Low-Dose Unfractionated Heparin Administration Inhibits Pulmonary Growth and Development
Background: Pulmonary hypoplasia (PH) is a major cause of morbidity and mortality in newborns with congenital diaphragmatic hernia (CDH). PH is characterized by immature pulmonary growth and development. Neonates with severe PH necessitating extracorporeal membrane oxygenation (ECMO) and therapeutic anticoagulation have mortality rates of nearly 50%. Previously, we demonstrated that following pneumonectomy, therapeutic or high-dose heparin administration significantly decreased compensatory lung growth and development. While only a minority of neonates with CDH-associated PH will require ECMO and therapeutic heparin, many will require central or peripheral venous access. Low-dose heparin infusions are commonly used to maintain line patency and reduce the risk of thrombus-related catheter dysfunction. Here, we investigated the effect of low-dose heparin administration on pulmonary growth and development in a compensatory lung growth model.
Methods: Eight-week old C57BL/6 mice received three doses of normal saline (control), low- (250U/kg), or high-dose (500U/kg) unfractionated heparin via intraperitoneal injections every twelve hours. Anti-factor Xa levels were determined from plasma drawn one hour after the last injection. In a separate study, C57BL/6 mice underwent unilateral pneumonectomy and received either daily control or low-dose heparin injections. On post-operative day eight, lung volume measurements, inspiratory capacity, and morphometrics were evaluated.
Results: Compared to controls, high-dose heparin administration significantly increased anti-factor Xa activity to therapeutic levels while low-dose heparin did not.
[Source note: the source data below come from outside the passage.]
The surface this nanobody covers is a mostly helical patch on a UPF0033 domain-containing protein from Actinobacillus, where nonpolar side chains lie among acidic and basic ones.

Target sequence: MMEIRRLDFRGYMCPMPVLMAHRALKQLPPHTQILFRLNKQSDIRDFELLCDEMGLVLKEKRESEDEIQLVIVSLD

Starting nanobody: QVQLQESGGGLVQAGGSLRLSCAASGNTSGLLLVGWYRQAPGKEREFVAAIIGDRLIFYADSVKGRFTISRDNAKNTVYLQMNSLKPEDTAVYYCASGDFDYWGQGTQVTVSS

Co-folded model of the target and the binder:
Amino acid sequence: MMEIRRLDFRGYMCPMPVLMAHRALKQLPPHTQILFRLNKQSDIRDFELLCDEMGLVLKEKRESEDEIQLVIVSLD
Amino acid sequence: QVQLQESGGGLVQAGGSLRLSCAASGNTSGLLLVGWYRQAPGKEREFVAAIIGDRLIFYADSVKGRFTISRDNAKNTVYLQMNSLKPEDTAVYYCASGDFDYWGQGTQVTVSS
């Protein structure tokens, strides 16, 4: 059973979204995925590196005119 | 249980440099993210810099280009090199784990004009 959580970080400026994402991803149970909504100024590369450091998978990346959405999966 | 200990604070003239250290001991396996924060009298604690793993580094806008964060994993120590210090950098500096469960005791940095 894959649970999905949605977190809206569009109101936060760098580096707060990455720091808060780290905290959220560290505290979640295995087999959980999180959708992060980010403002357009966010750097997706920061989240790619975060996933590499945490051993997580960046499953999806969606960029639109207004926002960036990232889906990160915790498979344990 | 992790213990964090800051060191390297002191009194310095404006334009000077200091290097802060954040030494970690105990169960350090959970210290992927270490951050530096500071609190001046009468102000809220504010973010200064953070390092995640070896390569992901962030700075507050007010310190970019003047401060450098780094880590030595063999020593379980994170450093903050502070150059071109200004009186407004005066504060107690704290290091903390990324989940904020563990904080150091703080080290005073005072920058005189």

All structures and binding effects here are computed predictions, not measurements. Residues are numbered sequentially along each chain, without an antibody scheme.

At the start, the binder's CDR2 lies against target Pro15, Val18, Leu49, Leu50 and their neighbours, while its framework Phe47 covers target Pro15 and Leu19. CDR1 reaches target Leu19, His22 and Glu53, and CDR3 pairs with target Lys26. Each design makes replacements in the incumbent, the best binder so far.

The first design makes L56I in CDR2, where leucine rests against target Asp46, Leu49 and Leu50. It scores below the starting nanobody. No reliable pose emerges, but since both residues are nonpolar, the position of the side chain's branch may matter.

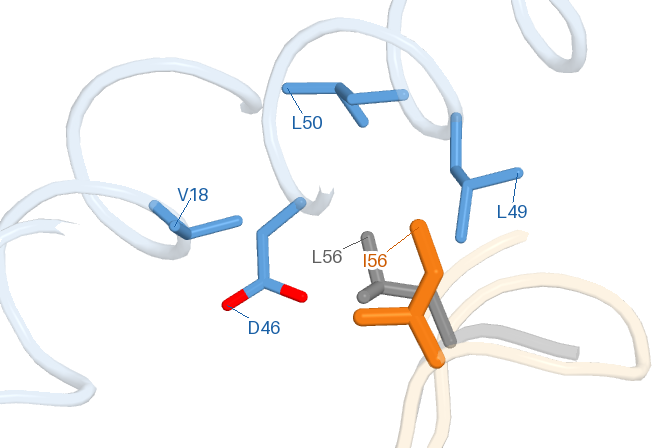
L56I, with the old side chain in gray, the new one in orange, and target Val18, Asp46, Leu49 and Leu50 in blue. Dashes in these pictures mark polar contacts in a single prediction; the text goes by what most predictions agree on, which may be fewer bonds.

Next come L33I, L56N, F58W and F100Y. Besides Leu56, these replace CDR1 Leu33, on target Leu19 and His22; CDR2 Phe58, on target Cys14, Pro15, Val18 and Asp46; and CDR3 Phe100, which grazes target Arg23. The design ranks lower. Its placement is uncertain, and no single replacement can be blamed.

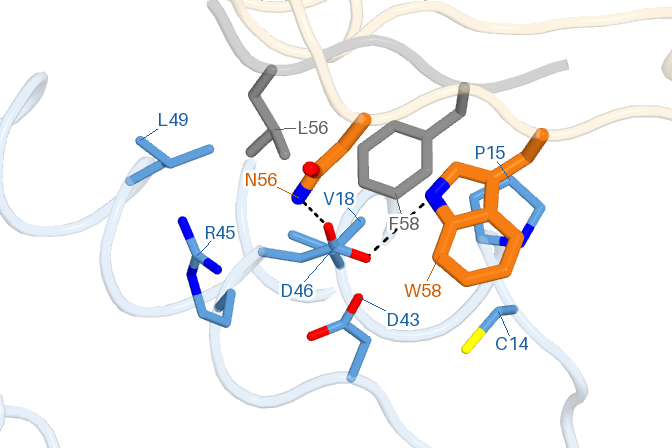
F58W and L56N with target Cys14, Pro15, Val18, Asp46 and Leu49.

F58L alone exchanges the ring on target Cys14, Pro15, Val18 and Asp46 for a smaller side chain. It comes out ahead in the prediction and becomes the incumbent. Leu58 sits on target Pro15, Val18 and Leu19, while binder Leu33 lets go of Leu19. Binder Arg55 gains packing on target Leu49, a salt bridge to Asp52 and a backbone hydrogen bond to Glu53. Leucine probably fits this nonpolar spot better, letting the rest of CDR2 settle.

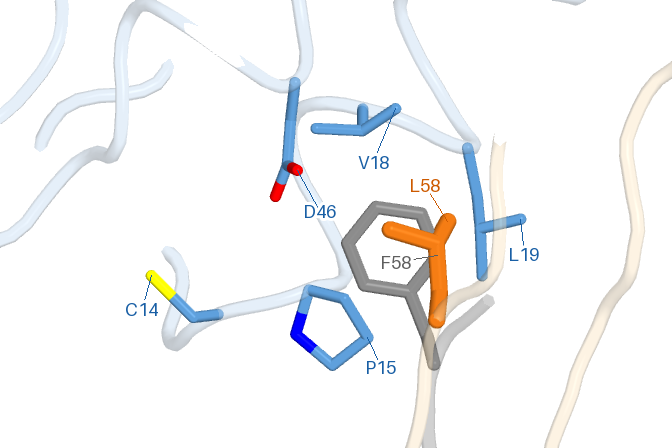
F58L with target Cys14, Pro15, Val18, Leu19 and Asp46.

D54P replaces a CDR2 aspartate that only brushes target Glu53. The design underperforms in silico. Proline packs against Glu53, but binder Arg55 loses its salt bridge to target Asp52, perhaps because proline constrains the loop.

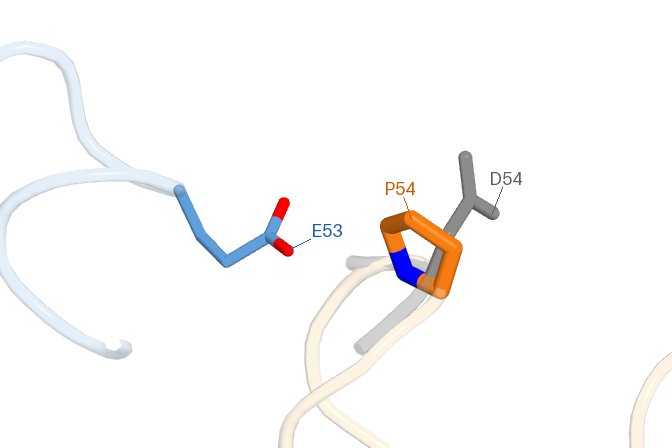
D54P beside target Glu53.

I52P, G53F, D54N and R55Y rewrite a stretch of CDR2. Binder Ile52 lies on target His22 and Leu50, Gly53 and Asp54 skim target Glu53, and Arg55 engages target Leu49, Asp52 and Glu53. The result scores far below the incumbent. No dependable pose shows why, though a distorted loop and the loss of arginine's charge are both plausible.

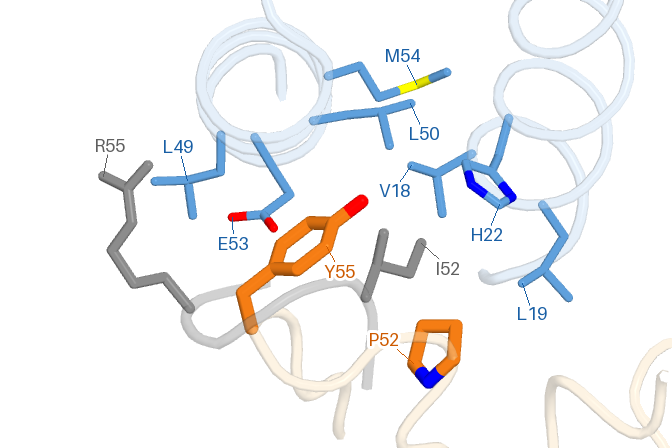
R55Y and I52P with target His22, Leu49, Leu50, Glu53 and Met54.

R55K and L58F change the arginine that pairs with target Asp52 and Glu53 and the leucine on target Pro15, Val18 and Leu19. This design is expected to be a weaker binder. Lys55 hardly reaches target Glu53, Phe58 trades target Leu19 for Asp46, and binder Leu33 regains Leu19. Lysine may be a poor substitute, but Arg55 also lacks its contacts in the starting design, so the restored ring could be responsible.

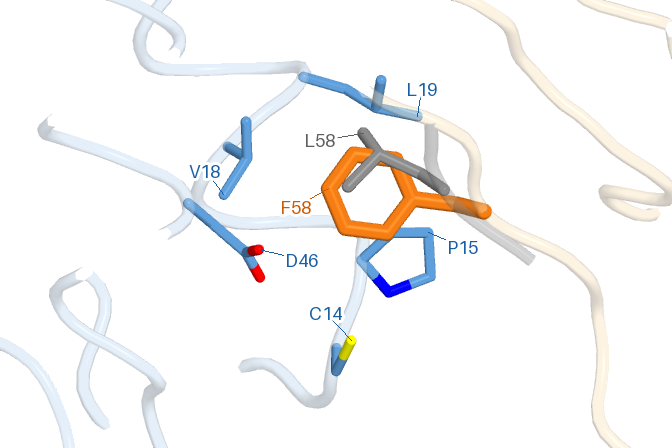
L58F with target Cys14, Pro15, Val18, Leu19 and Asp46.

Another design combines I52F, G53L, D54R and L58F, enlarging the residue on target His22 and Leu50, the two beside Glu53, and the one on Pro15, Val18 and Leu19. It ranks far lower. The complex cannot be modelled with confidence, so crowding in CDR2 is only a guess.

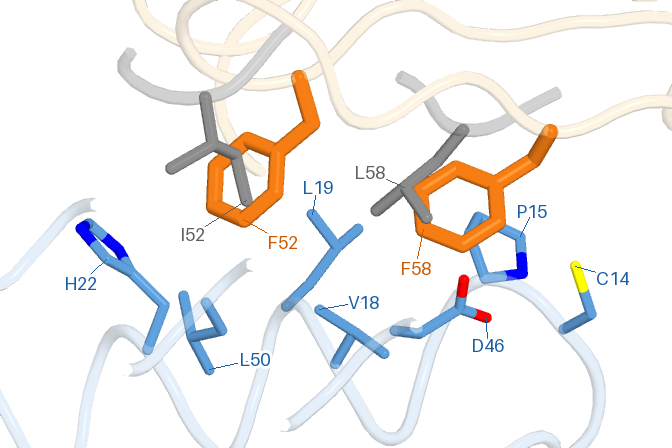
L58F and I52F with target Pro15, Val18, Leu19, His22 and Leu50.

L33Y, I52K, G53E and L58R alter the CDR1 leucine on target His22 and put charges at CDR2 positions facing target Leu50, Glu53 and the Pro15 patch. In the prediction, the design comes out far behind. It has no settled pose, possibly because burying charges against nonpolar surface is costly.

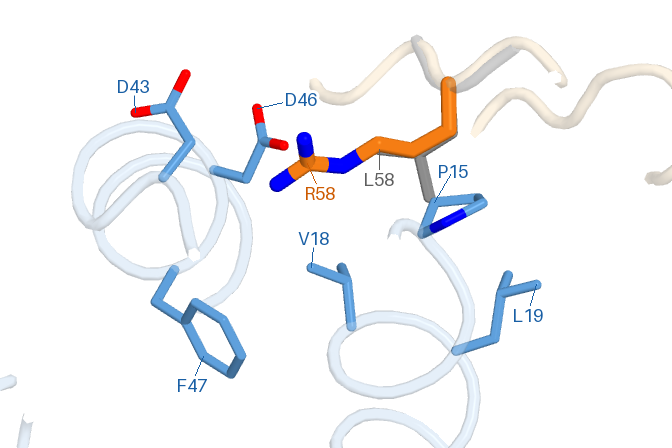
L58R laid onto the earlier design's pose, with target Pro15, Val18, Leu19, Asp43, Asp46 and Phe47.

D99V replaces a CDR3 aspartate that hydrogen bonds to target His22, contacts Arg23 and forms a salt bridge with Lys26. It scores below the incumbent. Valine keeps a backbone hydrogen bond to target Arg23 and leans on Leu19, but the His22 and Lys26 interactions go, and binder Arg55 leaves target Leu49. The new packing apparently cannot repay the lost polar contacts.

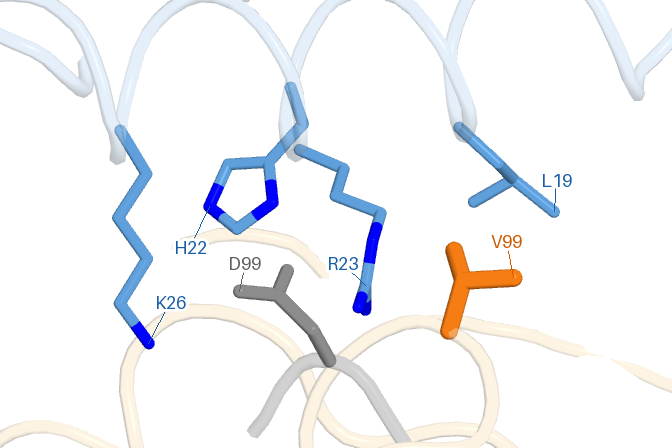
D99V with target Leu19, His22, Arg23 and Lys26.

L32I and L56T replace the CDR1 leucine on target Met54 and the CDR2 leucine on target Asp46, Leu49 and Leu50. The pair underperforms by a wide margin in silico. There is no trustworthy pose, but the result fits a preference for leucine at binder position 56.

Low-dose heparin significantly decreased lung volume, inspiratory capacity, alveolar volume, and septal surface area. Notably, low-dose heparin decreased alveolar capillary volume and increased mean septal thickness which may adversely affect efficient gas exchange.
Conclusions: Low-dose heparin administration significantly impaired pulmonary growth and development following pneumonectomy. This finding is concerning as many critically ill newborns will receive low-dose heparin infusions through central or peripheral venous catheters to maintain line patency. Therefore, heparin administration in neonates with CDH-associated PH or other hypoplastic lung disease may need reconsideration.